今季の名古屋で一番技術のある選手は誰か。玉田圭司か、田口泰士か、はたまたドリブラーの杉本竜士や青木亮太か。その答えは人それぞれだろう。しかし、関係者の話では風間八宏監督はこうも言っているらしいのだ。「一番技術がある選手は、シモビッチだよ」と。彼のことをあまり知らない人々は口を揃えてこう言う。「199cmの長身選手だけど、足下も上手い」。しかし、風間監督の評価が冗談やリップサービスでないことは、名古屋の試合を見続けている人ならばわかるはずだ。

シモビッチは上手い。今季のパフォーマンスはそれを証明するだけの充実ぶりを見せている。昨季は初めての日本でのシーズンでいろいろと様子見をしてしまったところがあったといい、スウェーデン時代にはチームとして課されていたジムでのフィジカルトレーニングを「日本ではこんなものなのかな」と省いてしまったことで、コンディショニングに苦労した。
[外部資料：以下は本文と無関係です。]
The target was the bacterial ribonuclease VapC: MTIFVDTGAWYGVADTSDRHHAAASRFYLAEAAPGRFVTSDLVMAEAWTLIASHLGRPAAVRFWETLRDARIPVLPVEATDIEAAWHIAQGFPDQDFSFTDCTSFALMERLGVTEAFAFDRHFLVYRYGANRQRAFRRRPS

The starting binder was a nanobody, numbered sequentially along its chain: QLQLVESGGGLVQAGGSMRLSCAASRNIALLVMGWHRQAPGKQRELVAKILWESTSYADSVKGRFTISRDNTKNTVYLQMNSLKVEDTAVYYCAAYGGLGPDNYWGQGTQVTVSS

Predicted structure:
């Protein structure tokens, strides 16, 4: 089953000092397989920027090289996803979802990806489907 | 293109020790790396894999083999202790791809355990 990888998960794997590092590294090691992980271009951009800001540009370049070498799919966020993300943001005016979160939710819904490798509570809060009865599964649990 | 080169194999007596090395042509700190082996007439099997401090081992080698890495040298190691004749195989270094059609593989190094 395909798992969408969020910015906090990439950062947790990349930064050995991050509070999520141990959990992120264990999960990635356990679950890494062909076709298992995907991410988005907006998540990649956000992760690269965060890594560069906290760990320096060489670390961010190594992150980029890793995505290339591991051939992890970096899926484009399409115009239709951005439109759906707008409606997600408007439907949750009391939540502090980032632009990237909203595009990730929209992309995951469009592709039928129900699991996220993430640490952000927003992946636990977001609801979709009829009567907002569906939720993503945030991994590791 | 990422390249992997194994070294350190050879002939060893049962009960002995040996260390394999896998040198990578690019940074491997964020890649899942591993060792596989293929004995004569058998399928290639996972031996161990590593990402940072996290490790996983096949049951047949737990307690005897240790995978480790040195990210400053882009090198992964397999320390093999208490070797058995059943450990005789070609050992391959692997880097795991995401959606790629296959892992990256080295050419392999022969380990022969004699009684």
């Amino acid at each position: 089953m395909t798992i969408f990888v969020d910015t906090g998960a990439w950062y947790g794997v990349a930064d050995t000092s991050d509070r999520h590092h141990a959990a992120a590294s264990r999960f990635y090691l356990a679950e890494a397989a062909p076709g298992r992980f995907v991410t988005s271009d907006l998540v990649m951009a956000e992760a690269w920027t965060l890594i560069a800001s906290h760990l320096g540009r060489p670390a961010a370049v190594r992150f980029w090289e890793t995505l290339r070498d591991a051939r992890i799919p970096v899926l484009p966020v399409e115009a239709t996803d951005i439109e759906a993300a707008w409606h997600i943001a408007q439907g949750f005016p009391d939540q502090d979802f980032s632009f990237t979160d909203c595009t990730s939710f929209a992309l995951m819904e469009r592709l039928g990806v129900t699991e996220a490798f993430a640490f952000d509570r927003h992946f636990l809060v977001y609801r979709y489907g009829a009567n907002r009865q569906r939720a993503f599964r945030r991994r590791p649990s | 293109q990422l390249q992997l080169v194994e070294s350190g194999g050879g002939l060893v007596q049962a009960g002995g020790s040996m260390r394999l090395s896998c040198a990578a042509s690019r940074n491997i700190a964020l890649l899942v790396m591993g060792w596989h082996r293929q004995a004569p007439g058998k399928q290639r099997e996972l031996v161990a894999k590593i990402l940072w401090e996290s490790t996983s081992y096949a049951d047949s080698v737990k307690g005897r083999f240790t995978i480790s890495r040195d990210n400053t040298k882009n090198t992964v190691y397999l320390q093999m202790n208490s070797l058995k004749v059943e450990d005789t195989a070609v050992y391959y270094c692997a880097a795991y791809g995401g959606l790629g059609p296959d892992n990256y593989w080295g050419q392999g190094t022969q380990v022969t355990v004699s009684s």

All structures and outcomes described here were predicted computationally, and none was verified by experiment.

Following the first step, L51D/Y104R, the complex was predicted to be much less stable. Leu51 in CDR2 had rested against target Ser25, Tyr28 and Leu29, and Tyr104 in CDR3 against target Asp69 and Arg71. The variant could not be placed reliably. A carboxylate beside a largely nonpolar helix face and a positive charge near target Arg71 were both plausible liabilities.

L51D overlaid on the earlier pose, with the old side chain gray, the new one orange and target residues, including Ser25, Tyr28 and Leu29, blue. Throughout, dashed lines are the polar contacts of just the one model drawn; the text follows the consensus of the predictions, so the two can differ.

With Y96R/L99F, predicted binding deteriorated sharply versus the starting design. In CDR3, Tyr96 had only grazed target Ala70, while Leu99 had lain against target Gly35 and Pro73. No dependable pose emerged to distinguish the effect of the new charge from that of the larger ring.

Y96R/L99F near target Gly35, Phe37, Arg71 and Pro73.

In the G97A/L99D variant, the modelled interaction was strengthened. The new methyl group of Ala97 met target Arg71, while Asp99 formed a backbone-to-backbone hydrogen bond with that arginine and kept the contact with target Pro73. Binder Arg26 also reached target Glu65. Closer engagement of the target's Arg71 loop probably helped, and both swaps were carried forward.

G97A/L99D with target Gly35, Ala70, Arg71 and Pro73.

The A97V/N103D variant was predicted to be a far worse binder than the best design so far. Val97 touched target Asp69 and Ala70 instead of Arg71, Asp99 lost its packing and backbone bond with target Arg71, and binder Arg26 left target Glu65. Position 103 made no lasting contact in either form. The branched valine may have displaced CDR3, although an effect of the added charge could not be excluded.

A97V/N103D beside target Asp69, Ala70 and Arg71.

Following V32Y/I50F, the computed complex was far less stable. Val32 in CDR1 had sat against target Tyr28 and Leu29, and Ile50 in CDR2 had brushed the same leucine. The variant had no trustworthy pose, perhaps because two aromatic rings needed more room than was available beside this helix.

その反省を活かし、プレシーズンには母国でパーソナルトレーナーを雇って主に足腰の強化を重ね、シーズンに入ってからもそのワークアウトを継続。沖縄キャンプでは練習前後のどちらか、あるいは両方で練習場内のジムでの下半身強化を欠かさず行なう彼の姿を見ていたが、その努力の成果はフィジカルコンディションのみならず、全体的なパフォーマンス上昇に一役も二役も買ったことは見ての通りだ。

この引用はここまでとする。